Chad Brennan, national competitor, pairs
I started pairs skating when I was 10. I was kind of forced into it by my mom, who told this girl I would skate with her. At the time, I didn’t want to do it because I didn’t want to touch her armpits.
Skating pairs is like a marriage — but like a marriage without any of the dating and engagement process. You pretty much make the commitment right away and then it’s full-force ahead. Boys are so much in demand in skating that a girl who wants to skate pairs will do everything she can to get a partner — which means fronting the cost of everything. I’ve been offered a free ride by girls. They offered to pay for my skating and equipment if I moved to live and skate with her, but I was never okay with that. People I’ve known who have done that end up feeling like they were owned by their partners, because their partner was footing the bill for everything. I just feel like it should be an equal 50-50 relationship.
“It’s a cult.”
Regional competitor, ladies
Skating was probably the No. 1 thing in my life until about eighth grade, when I quit. I was skating every day, and toward the end I was doing before school and after school. I got to the point where it was like, Either you have to do this fully or you’re never going to be that great at it. I wanted to play team sports, and I wanted to have a social life — and skating takes up so much time. It was less about wanting to quit skating and more about wanting to do other things.
I think you don’t really understand the culture if you’re not involved with it. The training is more intense than anything I’ve ever done — and I played a varsity sport in college. It’s a cult. Once you’re in, you’re completely and utterly enveloped in it. I don’t know how to explain it. I think you just live and breathe it, which is an unnatural thing.
“My parents wanted me to join Disney on Ice instead of college.”
Regional competitor, ladies
When I was graduating from high school, I could have gone to Disney on Ice, but I was like, "I’m going to college." My parents were like, “What did we get out of the investment?” And I was like, “What do you mean, ‘the investment?’" To me, it was just a sport that I did, but for my parents, it was so intense — so much time and so much money. It becomes a family thing. I was talking to another mom, and she was saying that she pays more than $60, 000 a year for her daughter’s skating. That’s more than I pay to go to NYU.

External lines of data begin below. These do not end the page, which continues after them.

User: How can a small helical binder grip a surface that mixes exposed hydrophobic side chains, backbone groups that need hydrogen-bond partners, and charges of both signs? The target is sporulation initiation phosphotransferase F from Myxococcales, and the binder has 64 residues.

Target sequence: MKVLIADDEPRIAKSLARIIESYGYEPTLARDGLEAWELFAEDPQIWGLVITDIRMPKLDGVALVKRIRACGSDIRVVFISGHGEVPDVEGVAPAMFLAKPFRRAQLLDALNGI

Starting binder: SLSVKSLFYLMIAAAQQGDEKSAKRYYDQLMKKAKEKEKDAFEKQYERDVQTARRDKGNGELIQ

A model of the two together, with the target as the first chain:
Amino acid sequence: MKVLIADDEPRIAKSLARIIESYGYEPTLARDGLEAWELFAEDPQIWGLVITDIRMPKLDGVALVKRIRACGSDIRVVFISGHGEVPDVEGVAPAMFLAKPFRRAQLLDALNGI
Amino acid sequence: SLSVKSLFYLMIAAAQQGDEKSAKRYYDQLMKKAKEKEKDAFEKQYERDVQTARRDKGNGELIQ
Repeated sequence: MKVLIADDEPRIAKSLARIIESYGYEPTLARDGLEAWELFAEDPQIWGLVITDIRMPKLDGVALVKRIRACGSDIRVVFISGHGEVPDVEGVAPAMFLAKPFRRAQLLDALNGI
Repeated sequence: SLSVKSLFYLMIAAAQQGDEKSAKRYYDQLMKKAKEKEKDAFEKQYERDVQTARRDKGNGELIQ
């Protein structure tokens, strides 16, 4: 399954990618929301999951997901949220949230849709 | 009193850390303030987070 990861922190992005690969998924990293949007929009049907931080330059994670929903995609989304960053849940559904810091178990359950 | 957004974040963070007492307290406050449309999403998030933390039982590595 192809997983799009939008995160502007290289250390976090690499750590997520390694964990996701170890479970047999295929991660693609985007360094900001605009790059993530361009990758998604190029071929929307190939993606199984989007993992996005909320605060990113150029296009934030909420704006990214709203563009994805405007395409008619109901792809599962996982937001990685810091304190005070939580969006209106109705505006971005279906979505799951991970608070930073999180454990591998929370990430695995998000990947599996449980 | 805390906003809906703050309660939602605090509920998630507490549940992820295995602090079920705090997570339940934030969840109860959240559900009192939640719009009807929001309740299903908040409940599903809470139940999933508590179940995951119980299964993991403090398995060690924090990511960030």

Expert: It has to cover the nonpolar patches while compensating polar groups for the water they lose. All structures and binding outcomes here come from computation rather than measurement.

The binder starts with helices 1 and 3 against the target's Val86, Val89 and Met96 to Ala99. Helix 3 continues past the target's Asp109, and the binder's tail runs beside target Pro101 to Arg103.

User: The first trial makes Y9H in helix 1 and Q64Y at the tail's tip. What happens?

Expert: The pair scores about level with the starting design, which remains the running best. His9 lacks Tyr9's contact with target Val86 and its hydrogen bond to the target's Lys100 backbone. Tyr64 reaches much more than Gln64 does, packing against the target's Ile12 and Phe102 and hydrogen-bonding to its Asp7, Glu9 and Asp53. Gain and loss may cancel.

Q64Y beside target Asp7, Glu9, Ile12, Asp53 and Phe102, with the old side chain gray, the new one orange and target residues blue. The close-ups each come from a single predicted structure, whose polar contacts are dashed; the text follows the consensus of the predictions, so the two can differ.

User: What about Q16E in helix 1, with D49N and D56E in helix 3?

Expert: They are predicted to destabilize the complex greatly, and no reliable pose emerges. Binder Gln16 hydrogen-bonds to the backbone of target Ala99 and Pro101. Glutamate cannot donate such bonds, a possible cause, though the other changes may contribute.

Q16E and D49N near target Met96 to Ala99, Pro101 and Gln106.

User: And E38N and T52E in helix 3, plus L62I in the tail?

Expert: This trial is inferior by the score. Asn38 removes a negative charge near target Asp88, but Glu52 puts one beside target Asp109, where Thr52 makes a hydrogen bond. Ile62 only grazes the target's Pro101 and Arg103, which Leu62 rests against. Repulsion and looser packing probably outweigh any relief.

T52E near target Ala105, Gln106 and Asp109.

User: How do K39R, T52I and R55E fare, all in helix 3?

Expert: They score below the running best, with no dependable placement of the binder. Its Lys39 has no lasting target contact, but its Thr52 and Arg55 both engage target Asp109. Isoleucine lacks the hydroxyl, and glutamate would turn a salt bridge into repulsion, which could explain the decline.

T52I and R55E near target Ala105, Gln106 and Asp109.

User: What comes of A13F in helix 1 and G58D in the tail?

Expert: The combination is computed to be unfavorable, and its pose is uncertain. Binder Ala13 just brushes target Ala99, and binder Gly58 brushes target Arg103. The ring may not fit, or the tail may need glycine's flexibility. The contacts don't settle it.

“I was bullied quite a bit.”
Matej Silecky, sectionals competitor, mens
In elementary school, I wasn’t teased so much. My friends thought it was cool that I figure skated. In middle school, for sure, I was bullied quite a bit. I was called a lot of different things, from the fact that my name rhymes with “gay." There were a lot of explicit words used along with that. Everyone was hating on me — they thought I was this gay figure skater who wore a tutu on the ice. It was really upsetting to hear, because it was something that I really loved to do.

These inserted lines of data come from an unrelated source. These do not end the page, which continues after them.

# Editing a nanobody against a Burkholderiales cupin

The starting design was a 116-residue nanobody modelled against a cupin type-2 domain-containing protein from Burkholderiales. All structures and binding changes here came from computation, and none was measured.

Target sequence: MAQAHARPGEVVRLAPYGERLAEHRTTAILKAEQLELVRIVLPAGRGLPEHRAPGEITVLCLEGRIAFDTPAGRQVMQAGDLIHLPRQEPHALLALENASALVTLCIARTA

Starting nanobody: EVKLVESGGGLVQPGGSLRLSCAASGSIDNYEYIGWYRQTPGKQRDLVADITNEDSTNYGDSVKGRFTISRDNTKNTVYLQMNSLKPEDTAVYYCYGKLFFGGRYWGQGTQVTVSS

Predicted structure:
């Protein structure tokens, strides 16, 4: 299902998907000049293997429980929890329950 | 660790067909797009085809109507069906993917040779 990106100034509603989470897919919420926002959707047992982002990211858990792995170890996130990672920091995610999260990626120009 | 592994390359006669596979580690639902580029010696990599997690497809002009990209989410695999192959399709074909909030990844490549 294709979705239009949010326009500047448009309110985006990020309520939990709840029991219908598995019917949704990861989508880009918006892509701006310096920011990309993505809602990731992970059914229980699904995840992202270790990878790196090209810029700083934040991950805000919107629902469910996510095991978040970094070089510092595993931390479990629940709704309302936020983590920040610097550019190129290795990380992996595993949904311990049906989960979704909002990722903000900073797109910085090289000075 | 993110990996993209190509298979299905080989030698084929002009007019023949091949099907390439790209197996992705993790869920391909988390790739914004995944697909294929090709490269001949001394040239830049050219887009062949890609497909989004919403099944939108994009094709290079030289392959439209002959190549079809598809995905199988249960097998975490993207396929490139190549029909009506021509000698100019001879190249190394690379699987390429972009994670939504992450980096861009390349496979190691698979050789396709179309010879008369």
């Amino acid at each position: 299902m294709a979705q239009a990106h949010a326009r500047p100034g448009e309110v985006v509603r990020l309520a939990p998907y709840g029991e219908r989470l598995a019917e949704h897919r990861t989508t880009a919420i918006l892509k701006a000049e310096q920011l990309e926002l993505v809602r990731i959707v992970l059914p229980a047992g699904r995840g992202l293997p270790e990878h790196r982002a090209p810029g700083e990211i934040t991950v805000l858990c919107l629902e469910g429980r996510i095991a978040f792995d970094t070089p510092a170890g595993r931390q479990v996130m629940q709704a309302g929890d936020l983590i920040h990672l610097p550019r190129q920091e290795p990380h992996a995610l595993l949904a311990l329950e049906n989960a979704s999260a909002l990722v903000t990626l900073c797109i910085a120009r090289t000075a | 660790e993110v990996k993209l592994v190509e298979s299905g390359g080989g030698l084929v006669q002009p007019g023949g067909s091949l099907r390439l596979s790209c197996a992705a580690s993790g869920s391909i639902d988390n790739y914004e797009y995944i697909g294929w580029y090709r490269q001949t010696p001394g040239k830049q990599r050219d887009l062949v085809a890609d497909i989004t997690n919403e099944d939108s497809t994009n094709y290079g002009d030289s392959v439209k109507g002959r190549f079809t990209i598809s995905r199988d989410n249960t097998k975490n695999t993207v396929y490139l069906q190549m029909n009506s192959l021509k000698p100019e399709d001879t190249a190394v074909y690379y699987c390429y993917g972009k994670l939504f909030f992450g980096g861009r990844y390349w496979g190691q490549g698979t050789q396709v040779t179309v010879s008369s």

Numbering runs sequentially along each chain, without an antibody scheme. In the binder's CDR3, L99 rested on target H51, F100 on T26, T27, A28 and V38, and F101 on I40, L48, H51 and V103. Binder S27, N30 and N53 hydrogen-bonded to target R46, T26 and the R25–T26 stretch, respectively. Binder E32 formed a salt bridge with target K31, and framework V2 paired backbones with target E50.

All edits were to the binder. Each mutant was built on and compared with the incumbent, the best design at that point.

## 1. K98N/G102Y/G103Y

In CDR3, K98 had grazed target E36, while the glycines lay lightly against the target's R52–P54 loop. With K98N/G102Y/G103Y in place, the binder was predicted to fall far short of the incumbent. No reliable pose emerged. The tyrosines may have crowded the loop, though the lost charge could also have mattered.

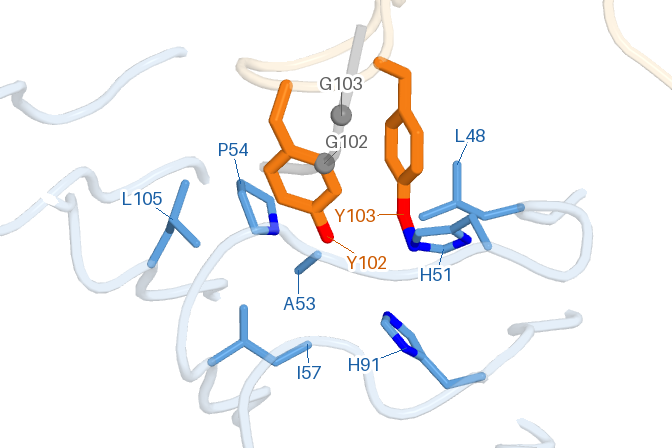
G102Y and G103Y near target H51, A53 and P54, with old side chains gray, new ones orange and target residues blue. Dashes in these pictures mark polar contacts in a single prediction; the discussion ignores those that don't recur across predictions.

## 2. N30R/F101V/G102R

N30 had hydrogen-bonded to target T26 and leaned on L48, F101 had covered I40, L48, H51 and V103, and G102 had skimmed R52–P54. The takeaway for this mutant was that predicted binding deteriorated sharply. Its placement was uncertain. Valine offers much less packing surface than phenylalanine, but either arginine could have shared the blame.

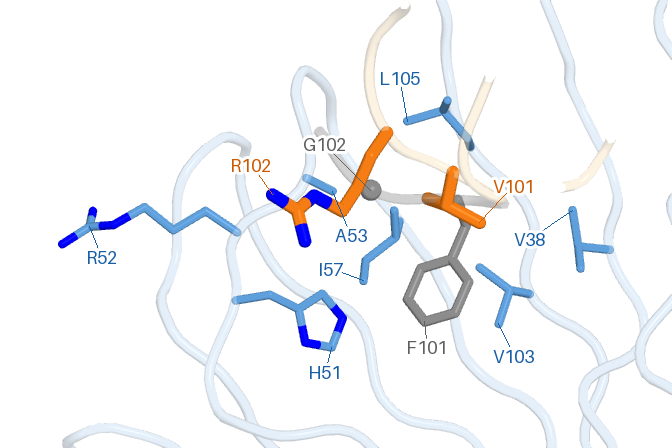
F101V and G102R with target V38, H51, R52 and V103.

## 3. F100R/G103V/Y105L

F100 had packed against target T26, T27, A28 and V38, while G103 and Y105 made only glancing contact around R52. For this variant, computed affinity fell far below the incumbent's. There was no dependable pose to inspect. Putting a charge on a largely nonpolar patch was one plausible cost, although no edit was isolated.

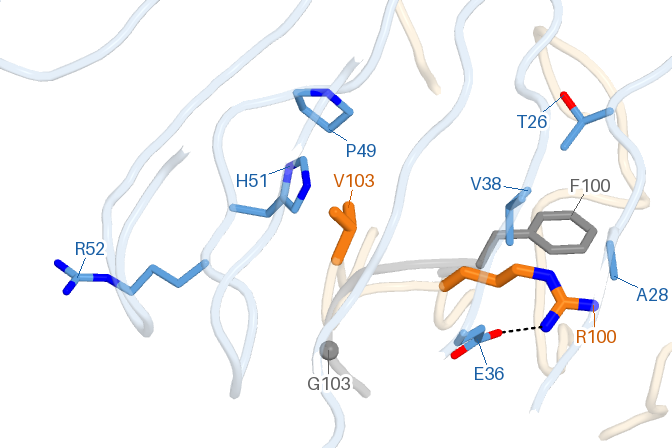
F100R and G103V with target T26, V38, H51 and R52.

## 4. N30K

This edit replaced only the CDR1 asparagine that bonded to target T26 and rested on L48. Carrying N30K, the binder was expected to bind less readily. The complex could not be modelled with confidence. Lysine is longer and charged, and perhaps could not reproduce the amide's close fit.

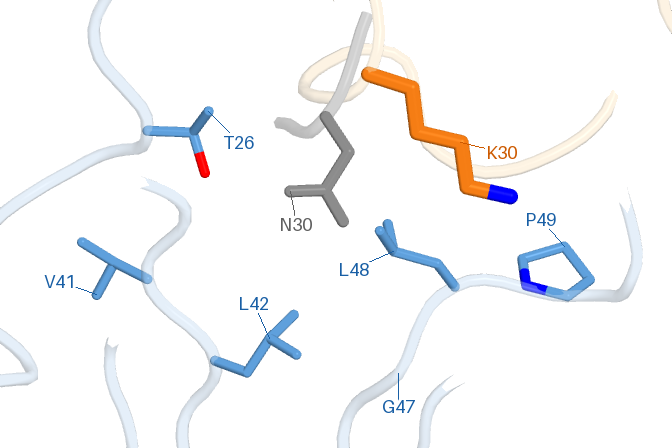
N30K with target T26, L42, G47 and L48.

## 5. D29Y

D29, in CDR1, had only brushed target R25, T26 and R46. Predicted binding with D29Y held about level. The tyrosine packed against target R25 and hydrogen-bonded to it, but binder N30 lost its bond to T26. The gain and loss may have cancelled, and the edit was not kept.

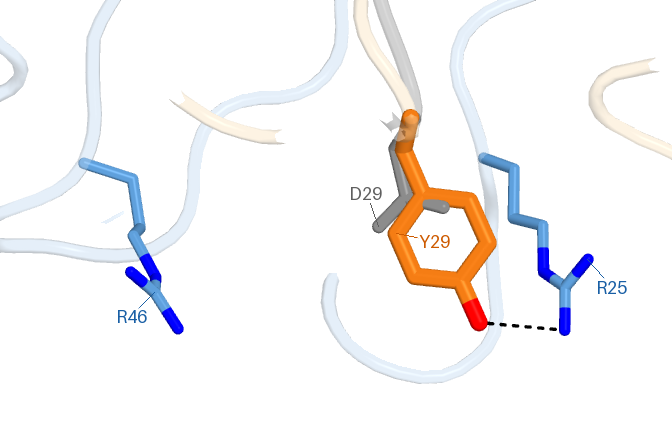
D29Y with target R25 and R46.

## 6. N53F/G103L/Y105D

I wasn’t part of the public-school system from the sixth grade on — a distance-education program allowed me the flexibility to have more time to train. I wouldn’t say it was a sacrifice, because it opened up a lot of opportunities.

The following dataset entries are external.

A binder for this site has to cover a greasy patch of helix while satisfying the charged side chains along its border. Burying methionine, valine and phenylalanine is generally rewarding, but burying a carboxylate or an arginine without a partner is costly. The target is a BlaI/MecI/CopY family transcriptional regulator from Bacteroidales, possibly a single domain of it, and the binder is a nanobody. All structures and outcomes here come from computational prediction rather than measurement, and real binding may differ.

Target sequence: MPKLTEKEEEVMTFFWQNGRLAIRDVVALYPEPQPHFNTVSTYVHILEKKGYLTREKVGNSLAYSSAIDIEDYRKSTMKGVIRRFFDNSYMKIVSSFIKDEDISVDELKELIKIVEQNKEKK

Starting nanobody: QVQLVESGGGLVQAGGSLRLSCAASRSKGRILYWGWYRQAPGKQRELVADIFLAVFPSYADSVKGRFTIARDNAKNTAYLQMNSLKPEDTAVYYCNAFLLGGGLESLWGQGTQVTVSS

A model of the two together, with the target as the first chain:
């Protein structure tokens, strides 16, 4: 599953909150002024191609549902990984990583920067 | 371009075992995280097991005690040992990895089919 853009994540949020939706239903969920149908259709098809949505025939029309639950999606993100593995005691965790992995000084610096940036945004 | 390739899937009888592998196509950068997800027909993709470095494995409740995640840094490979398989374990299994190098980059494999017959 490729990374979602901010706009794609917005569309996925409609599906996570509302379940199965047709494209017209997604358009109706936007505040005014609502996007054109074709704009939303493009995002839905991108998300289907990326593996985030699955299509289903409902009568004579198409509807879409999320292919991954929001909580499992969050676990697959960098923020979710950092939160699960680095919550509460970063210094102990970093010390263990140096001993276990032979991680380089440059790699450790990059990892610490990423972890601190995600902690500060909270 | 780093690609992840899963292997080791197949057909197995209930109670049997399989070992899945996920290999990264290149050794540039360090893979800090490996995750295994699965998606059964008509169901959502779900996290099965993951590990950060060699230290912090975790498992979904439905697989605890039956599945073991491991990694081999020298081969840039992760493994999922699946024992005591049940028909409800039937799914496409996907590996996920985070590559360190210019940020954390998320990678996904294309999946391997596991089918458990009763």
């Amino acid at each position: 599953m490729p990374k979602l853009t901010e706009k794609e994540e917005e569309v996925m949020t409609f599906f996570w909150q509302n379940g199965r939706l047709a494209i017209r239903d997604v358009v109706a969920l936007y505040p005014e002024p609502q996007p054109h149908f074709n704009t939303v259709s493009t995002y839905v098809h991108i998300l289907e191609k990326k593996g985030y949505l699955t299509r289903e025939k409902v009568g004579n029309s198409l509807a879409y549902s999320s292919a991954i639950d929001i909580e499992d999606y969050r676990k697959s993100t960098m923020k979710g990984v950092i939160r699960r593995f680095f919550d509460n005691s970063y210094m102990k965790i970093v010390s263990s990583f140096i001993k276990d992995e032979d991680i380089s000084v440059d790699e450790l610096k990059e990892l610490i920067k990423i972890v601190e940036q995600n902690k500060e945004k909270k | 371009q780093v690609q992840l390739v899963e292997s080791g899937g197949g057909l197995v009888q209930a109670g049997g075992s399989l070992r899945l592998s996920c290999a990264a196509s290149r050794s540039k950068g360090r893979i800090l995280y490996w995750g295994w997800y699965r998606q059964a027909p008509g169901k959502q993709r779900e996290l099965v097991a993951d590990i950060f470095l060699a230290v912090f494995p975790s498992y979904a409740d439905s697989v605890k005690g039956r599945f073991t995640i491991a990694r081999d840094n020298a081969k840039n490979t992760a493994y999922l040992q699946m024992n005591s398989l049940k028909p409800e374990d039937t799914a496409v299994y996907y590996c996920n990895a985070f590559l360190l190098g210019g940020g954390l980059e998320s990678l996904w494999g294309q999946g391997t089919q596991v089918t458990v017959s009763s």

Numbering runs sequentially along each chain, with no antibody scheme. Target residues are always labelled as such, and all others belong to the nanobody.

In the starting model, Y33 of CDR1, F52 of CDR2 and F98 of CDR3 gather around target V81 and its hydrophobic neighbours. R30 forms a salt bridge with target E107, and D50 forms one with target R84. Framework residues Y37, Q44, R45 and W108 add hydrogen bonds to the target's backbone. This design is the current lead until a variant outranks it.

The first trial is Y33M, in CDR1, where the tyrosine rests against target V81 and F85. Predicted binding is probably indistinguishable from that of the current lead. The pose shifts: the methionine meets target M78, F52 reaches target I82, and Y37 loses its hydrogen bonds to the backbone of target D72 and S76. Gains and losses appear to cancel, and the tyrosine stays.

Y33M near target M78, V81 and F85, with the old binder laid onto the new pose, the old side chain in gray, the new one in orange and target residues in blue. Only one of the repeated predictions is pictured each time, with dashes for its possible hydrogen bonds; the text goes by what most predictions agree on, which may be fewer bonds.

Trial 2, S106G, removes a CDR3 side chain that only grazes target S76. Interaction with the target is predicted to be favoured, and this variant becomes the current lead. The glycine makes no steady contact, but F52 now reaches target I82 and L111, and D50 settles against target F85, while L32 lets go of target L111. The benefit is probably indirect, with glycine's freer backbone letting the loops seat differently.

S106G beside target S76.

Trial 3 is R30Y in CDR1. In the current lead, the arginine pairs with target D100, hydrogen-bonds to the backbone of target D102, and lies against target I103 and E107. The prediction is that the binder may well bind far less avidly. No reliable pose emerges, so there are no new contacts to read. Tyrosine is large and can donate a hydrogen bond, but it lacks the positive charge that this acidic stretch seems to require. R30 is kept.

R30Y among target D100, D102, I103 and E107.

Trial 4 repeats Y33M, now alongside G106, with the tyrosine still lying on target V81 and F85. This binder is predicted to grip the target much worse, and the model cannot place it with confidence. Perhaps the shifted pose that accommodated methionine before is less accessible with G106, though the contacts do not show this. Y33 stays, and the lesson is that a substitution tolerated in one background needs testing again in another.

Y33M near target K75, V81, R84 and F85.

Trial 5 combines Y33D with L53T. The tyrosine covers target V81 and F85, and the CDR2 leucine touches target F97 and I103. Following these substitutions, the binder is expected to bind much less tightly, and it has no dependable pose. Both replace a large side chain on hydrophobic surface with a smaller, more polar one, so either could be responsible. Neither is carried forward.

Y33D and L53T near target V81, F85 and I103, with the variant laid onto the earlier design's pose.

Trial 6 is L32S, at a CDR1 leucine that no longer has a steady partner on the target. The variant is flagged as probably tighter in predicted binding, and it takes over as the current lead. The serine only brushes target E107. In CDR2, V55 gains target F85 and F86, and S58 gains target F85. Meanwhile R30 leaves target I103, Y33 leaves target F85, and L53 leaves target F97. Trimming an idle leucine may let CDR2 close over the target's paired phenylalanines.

“My whole life is dedicated to her skating.”
Yalin Murdorch, mother of a 12-year-old regional competitor
As soon as I found out that I was pregnant with a girl, I bought her the tiniest pair of Riedell skates. I was coaching, so I would sit her down on the corner of the ice with a helmet and some markers, and if she needed me, she had a little walker. That’s how she started skating, around 1 or 2. She’s 12 now. My big concern is that I’m constantly trying to keep her in the right spot — get her to the right coaches, with the right people, make sure she has enough hours on the ice. I try to get her on the ice for 20 hours a week, but sometimes it ends up being more like 18. I have to drive her an hour so she can have two hours of ice time. We’re probably each other’s best friends because we spend so much time together. We’re gone all the time — I’d say that my whole life is dedicated to her skating. I’m completely at her beck and call.
“I threw up every time before I competed — except at the Olympics.”
Sheryl Franks, 1980 Olympic competitor, pairs
I used to throw up every time before I competed. If I didn’t throw up, I knew it wasn’t going to be a good performance. Every time, just before I got on the ice to compete, my coach would be holding my hair. The only time I didn’t throw up was at the Olympics. The pressure is incredible. It’s like nothing you’ve ever experienced. It’s all the years and years, and then you have five minutes to go out there and do your stuff. There’s no retake.
“It sucks you in.”
Regional competitor, ladies
It’s almost like pageant moms or dance moms. So many of the parents put every last penny into the sequins on the dress and the coaches and the competitions. I think many of them did believe that their daughter was going to make it to the Olympics and be the next Michelle Kwan, when in reality they were very, very far away from it. I was never going to make it to the Olympics, but my goal certainly would have been to make it to nationals — although I was probably far away from that as well. You get very involved in the world and sucked into it. You can’t have many other passions, because it’s all or nothing. Even if you’re not going to make it to that level, there are so many people training as if they would. I might have been one of those.